This week the Center for Data Innovation held a panel discussion on “Data for Social Justice: The Impact of Data on Underserved Communities” to discuss how data can be used to better address the needs of underserved communities across different fields, such as health care and education. The panel featured Samir Goswami, the director of Government Professional Solutions at research firm LexisNexis; Linda Loubert, an affiliate researcher at Morgan State University’s Institute for Urban Research; Nicol Turner-Lee, the vice president and chief research & policy officer at the Minority Media and Telecommunications Council; Christopher Wolf, co-chair of the nonprofit Future of Privacy Forum think tank and national civil rights chair of nonprofit civil rights group the Anti-Defamation League; and Christopher Wood, executive director of research and advocacy nonprofit the Lesbian, Gay, Bisexual, and Transgender (LGBT) Technology Partnership & Institute.
First, the panelists discussed some of their favorite examples of how data can be used to promote social justice. Wolf discussed using data to identify discrimination. Specifically, he pointed to research from the Urban Institute that used Department of Education data to identify school segregation and the National School Board’s work using data to identify racial disparities in students pushed out of school by suspensions. Wood argued that the LGBT community has not been adequately counted in official statistics such as the Census and that better data is needed to understand the needs of the LGBT community. Goswami stressed that while big data analysis is a useful tool, political will is required to actually make use of insights that analysis generates. For example, he helped conduct a survey of homeless youth in Chicago with the Chicago Coalition for the Homeless, which found that the number of homeless youth far exceeded the number of beds available in local shelters. However, more than a decade after the research was published, the city has only marginally increased its supply of beds. Goswami also spoke about his experience working for Amnesty International and partnering with DataKind and Purdue University to use paper records on human rights violations to predict emerging hotspots of violations.
Next, the panelists turned specifically to data in education and health care. Wolf stressed the need for better communication around data use in these areas, citing public pushback on initiatives such as the Common Core curriculum standard and the now defunct InBloom education data consolidation nonprofit. Wolf also mentioned the importance of data de-identification in contexts where personal information is being shared, noting that organizations can also use contractual approaches to ensure data holders do not re-identify individuals. Turner-Lee mentioned that employer-sponsored fitness programs that use connected health devices have lowered premiums for employees. Wood suggested using data to investigate socioeconomic issues associated with community college dropout rates and improve student retention. Loubert stressed that social researchers are having difficulty putting big data to use and that more coordination in this area could help produce more data-driven insights.
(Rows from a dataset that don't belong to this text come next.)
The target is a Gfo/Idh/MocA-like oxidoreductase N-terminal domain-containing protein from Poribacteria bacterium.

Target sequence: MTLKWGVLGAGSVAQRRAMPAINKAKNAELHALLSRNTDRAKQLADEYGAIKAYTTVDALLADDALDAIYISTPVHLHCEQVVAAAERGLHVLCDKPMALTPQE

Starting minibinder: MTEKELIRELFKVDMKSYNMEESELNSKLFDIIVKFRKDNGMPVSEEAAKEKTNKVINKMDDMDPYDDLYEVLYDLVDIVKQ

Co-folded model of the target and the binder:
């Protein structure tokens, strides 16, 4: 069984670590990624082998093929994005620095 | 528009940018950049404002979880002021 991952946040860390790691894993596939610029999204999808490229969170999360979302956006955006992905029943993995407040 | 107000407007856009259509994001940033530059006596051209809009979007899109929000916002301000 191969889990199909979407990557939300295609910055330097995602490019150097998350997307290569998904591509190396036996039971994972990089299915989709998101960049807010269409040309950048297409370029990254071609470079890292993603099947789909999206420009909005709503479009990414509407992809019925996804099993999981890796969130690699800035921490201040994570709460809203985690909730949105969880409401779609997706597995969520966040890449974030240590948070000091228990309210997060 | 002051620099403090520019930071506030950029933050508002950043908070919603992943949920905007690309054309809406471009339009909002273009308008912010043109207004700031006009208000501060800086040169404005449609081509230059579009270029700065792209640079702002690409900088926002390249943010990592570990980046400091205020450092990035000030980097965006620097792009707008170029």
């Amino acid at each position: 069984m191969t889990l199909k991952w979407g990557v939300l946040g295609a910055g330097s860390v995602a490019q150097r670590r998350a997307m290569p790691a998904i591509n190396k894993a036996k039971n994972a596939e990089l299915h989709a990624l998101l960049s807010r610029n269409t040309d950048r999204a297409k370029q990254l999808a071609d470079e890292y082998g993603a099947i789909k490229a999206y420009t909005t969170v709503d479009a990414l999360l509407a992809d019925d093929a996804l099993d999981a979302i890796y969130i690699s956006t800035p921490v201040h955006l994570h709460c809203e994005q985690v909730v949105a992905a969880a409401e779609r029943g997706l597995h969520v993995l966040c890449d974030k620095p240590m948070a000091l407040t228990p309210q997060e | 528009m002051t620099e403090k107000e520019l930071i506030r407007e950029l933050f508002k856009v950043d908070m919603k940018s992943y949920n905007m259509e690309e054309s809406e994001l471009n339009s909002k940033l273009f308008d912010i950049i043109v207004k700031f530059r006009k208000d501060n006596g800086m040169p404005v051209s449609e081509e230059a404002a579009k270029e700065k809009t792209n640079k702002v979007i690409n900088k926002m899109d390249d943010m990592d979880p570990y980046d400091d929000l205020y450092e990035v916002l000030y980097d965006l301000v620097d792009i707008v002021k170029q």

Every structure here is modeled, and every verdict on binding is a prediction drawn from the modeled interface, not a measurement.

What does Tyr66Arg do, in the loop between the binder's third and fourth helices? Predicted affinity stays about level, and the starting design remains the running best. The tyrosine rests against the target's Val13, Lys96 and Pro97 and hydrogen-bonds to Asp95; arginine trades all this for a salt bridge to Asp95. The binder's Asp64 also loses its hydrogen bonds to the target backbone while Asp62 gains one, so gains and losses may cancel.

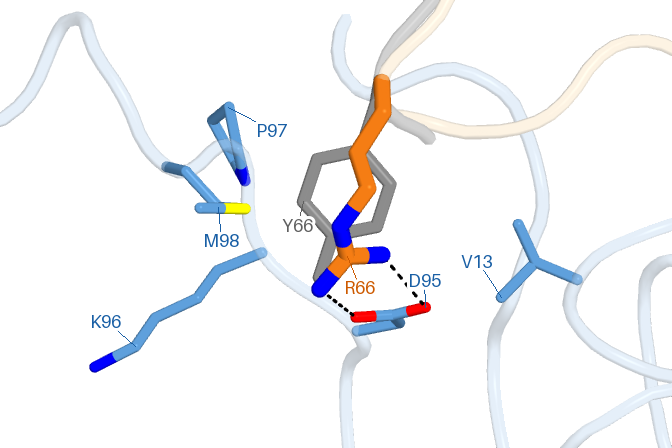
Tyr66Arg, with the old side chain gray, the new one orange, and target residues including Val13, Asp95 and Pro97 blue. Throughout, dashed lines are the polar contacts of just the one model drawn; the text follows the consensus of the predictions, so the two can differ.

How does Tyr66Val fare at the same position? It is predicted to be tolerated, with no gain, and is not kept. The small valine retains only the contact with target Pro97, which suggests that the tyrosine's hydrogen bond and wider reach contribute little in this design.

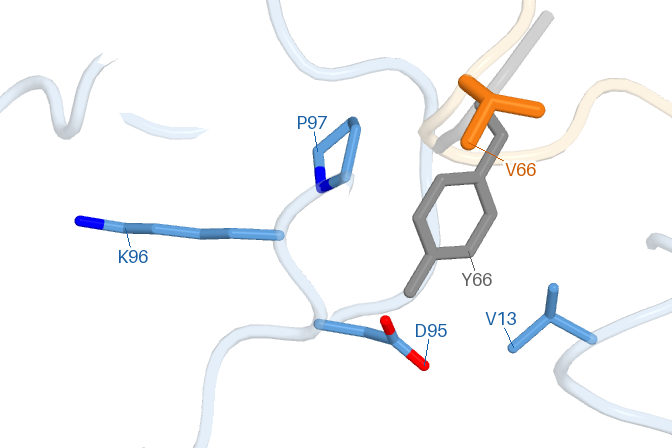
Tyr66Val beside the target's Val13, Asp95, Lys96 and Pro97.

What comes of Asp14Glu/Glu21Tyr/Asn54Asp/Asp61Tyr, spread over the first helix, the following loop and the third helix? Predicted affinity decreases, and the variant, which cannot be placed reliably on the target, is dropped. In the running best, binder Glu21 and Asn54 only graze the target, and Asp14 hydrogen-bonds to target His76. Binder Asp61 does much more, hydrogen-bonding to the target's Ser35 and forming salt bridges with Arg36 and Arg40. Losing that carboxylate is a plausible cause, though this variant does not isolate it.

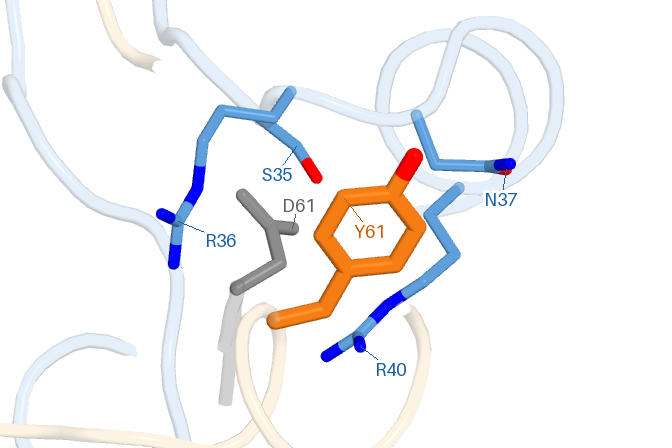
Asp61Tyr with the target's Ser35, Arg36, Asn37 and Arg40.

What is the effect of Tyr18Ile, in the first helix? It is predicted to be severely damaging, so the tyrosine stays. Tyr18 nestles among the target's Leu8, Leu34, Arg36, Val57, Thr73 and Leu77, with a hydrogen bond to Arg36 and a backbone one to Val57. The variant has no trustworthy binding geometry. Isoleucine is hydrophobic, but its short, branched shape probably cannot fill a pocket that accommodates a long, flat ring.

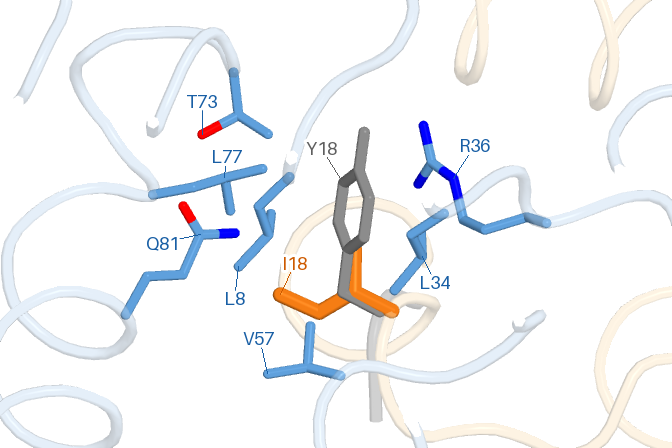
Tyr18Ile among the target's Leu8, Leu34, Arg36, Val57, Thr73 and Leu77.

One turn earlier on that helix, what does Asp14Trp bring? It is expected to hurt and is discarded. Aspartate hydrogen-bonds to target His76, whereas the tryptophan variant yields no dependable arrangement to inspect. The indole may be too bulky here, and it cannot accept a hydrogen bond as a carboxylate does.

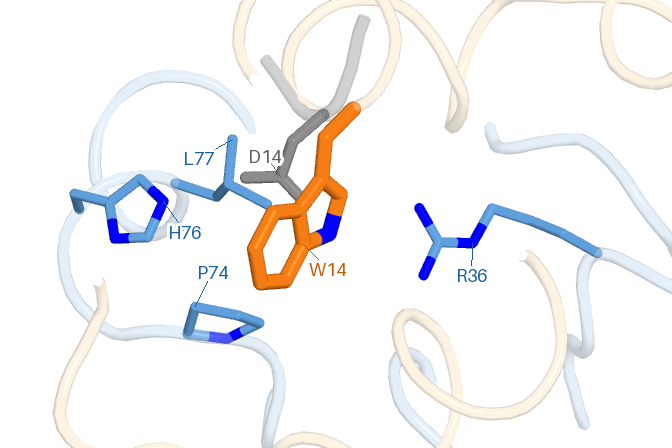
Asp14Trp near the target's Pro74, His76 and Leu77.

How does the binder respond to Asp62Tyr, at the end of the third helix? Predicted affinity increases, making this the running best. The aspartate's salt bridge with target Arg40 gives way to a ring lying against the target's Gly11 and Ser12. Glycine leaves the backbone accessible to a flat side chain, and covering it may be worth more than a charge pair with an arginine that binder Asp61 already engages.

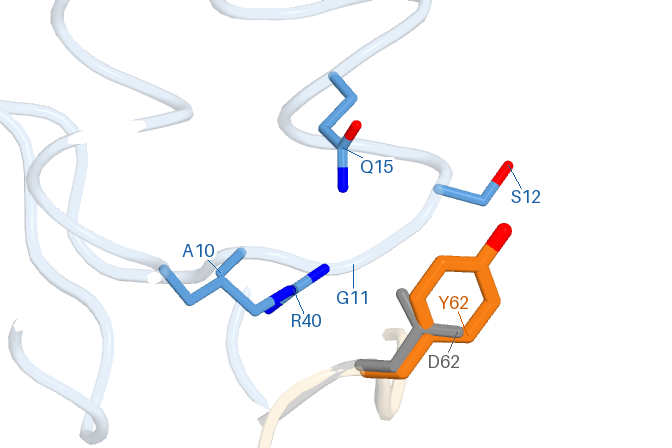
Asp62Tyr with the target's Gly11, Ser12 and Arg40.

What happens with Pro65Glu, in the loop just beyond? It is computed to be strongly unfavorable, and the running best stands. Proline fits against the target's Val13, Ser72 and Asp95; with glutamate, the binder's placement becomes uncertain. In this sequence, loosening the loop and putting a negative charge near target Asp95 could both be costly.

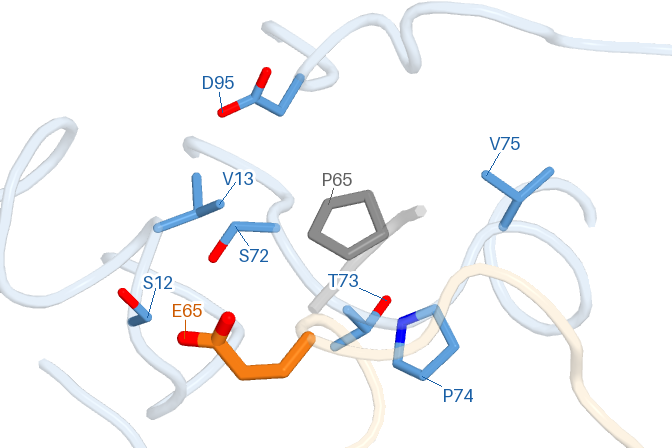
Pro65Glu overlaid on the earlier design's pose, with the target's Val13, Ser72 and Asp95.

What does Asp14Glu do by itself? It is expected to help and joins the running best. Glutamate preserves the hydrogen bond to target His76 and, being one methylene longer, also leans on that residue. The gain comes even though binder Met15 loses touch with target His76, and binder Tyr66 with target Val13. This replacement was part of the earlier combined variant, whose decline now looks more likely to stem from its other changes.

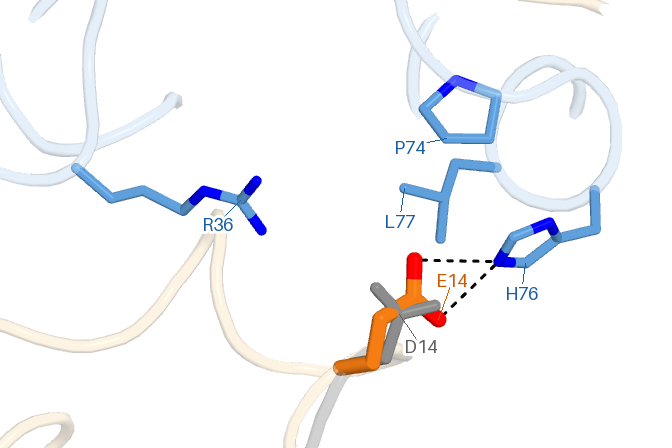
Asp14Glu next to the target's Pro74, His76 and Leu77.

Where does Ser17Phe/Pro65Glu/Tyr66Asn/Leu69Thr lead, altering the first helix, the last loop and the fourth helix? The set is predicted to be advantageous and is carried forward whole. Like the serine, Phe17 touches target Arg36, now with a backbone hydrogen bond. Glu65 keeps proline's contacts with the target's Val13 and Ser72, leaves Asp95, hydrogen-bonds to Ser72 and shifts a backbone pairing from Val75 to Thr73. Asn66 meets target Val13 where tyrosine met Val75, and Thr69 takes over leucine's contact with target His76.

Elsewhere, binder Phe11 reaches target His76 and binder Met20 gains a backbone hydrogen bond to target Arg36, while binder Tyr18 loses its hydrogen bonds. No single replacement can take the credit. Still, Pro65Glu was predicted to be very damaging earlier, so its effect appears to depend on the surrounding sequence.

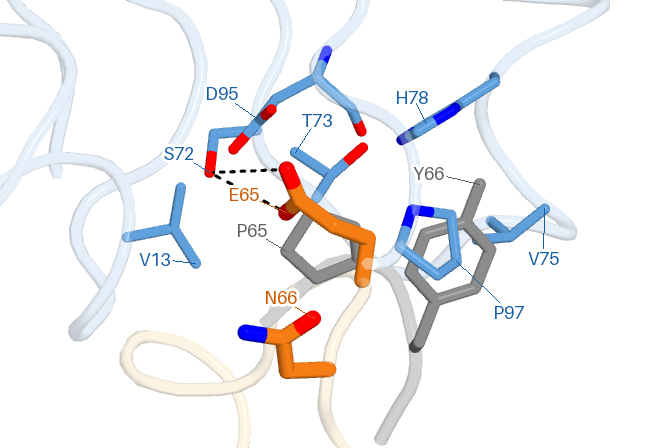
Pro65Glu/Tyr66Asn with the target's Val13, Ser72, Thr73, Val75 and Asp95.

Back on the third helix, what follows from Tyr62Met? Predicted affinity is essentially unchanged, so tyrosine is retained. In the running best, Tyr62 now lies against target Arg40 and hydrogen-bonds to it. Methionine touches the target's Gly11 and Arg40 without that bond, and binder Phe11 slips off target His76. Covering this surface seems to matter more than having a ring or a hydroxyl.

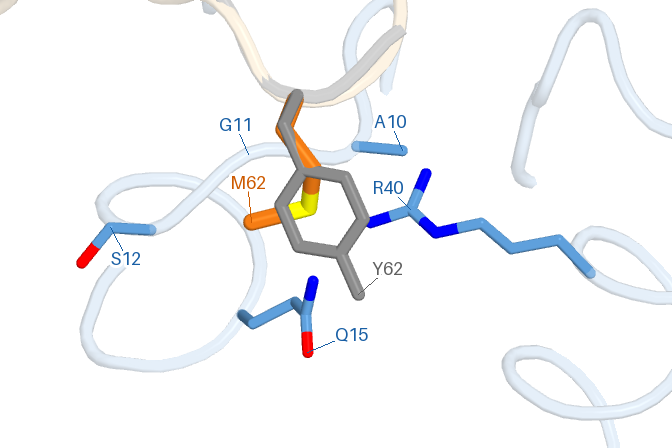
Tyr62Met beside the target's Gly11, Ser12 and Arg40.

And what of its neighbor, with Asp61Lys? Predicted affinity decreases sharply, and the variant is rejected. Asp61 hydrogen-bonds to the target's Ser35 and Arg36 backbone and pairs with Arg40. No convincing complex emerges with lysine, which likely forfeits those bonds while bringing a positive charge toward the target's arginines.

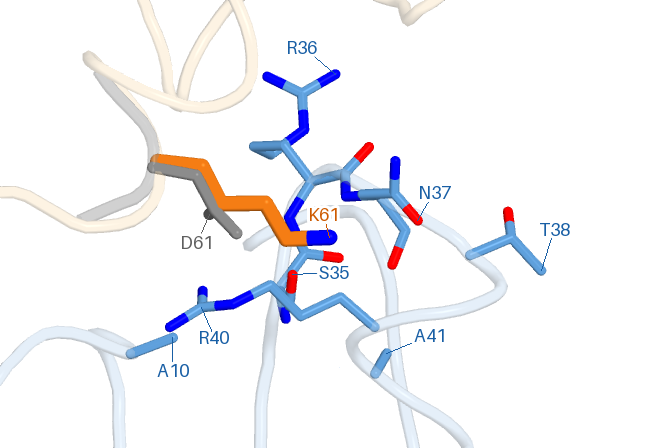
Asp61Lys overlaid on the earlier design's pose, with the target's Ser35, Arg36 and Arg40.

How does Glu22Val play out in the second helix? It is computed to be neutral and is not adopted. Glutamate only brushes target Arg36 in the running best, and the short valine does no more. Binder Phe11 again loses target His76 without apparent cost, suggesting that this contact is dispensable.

Finally, the panelists discussed how policymakers can help close the “data divide,” the social and economic inequalities that may result from a lack of collection or use of data about individuals or communities. Turner said she is encouraged by Apple’s recent announcement of Apple Pay, a mobile banking app that will come with the new iPhone 6 models, because most people of color carry cell phones and access to such an app could help democratize banking. Wood and Wolf agreed that policies that limit data-driven innovation could widen the divide. Goswami urged the audience to consider the data divide in developing countries as well.
The wide range of examples the panelists drew from underscores the fact that data can be a force for social justice across multiple fields and industries. The panelists agreed that it was a good thing that government agencies have begun thinking through the relationship between data and social justice, but that much more needs to be done, particularly on the data collection side, to better meet the needs of underrepresented groups.